Juno is the first probe designed to operate in the heart of the radiation belts of Jupiter, the first to reach 2,575 kilometers from their clouds higher and will take images with higher resolution never seen the giant planet.
Now that you have completed the long and complicated maneuver of insertion into the orbit of Jupiter, the probe will approach the upper clouds planet every 14 days to finish the mission in February 2018, when it is scheduled to crash deliberately in the planet’s atmosphere and be destroyed.
This is the most ambitious project in Jupiter since the Galileo spacecraft NASA went into orbit in 1995 and remained there for eight years, which led to the discovery that the bright planet had strong winds and their rings were formed from dust particles arrivals from surrounding moons.
But Juno will orbit for the first time the poles of Jupiter, which Galileo did not and that will provide new answers to the mysteries on its core composition and magnetic field.

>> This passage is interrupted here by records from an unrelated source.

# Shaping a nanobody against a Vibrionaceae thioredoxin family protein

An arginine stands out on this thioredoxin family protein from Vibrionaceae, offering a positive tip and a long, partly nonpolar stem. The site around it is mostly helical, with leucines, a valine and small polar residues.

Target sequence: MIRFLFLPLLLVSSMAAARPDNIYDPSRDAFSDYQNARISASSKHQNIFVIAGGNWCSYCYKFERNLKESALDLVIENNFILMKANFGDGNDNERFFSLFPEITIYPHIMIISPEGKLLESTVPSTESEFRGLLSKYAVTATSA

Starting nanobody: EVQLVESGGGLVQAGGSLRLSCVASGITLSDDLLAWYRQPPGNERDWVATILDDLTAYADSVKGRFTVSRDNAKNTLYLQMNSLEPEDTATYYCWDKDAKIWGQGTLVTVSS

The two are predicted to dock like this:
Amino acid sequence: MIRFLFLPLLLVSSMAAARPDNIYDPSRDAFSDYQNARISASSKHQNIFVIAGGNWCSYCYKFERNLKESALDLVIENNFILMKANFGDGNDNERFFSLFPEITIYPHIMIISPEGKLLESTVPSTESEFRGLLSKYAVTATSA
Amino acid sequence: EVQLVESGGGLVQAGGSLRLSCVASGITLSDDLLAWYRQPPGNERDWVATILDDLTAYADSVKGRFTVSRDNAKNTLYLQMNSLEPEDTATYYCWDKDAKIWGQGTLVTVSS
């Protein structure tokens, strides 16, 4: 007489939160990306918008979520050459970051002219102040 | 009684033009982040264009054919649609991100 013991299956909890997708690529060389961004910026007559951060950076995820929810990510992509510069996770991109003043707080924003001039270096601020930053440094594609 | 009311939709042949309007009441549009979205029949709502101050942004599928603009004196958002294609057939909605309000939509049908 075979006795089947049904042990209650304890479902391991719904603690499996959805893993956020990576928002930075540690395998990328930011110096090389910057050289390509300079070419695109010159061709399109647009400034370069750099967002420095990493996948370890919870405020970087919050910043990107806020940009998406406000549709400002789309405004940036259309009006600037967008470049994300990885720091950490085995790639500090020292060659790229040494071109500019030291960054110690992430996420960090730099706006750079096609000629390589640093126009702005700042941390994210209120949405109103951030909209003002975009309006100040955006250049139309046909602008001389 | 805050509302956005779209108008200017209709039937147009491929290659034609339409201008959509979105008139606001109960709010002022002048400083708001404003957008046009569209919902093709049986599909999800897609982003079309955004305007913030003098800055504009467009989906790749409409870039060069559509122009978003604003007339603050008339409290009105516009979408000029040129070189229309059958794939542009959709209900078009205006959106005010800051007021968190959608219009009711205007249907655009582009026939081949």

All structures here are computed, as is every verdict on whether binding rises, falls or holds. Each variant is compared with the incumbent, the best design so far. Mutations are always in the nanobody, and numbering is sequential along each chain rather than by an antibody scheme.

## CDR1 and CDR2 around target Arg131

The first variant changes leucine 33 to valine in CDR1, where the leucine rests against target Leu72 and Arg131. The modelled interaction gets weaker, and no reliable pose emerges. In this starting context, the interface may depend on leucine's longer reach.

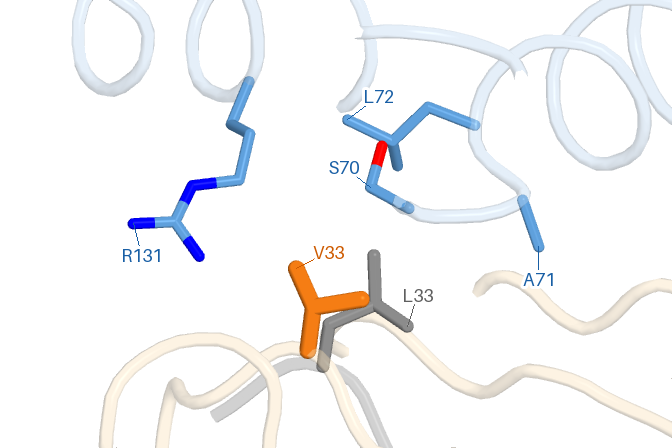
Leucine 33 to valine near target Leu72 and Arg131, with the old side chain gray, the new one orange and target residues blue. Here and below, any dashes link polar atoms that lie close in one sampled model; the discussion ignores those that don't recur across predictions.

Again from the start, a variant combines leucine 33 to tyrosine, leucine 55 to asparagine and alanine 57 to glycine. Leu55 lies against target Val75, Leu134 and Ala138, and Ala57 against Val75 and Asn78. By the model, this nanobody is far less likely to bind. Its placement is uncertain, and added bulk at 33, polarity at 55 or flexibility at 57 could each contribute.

the American probe is also the first to observe what beneath the thick clouds of the planet, so that the mission is named after the goddess Juno, sister and wife of Jupiter, which according to Roman mythology, could see through the clouds.
according the US space agency (NASA), this mission will help understand “how giant planets and the role they played in the formation of the rest of the solar system formed.”
the giant planets, also called outer or gaseous, they are those that are located beyond the asteroid belt, ie, Jupiter, Saturn, Uranus and Neptune.
Jupiter was probably the first of the planets formed around the Sun because it contains many of the same light from which is made the star, hydrogen and helium, according to NASA gases.
to be composed primarily of hydrogen and helium, Jupiter must have formed while there were many of these light gases around, it is ie when the solar system was young.
the mission of Juno has a total investment of 1,300 million dollars and is the second probe designed by NASA program “New Frontiers” after “New Horizons “which approached Pluto in July 2015 after nine and a half years of space journey.
Juno, the first probe to orbit from pole to pole an outer planet (which are beyond the belt asteroid), weighs 3,625 kilos in total and its main body measures 3.5 meters in height and diameter.
most of spacecraft that venture so far from the Sun need to use nuclear energy to continue but Juno is able to generate enough power with its three huge solar panels, nine meters long each.
with its scientific instruments, Juno will investigate the existence of a solid planetary core, examine the intense Jupiter’s magnetic field, measure the amount of ammonia in the deep atmosphere, and observe the auroras on the planet.
in addition, identify how much water is in Jupiter’s atmosphere, which will help determine which theory formation planet is correct or if necessary develop new theories.
the ship has three distinctive “crew”, a Lego figurines aluminum representing the Roman god Jupiter, his wife Juno and Italian astronomer Galileo Galilei, discoverer of several of the moons of Jupiter with NASA wants to attract the attention of children to space, science and engineering.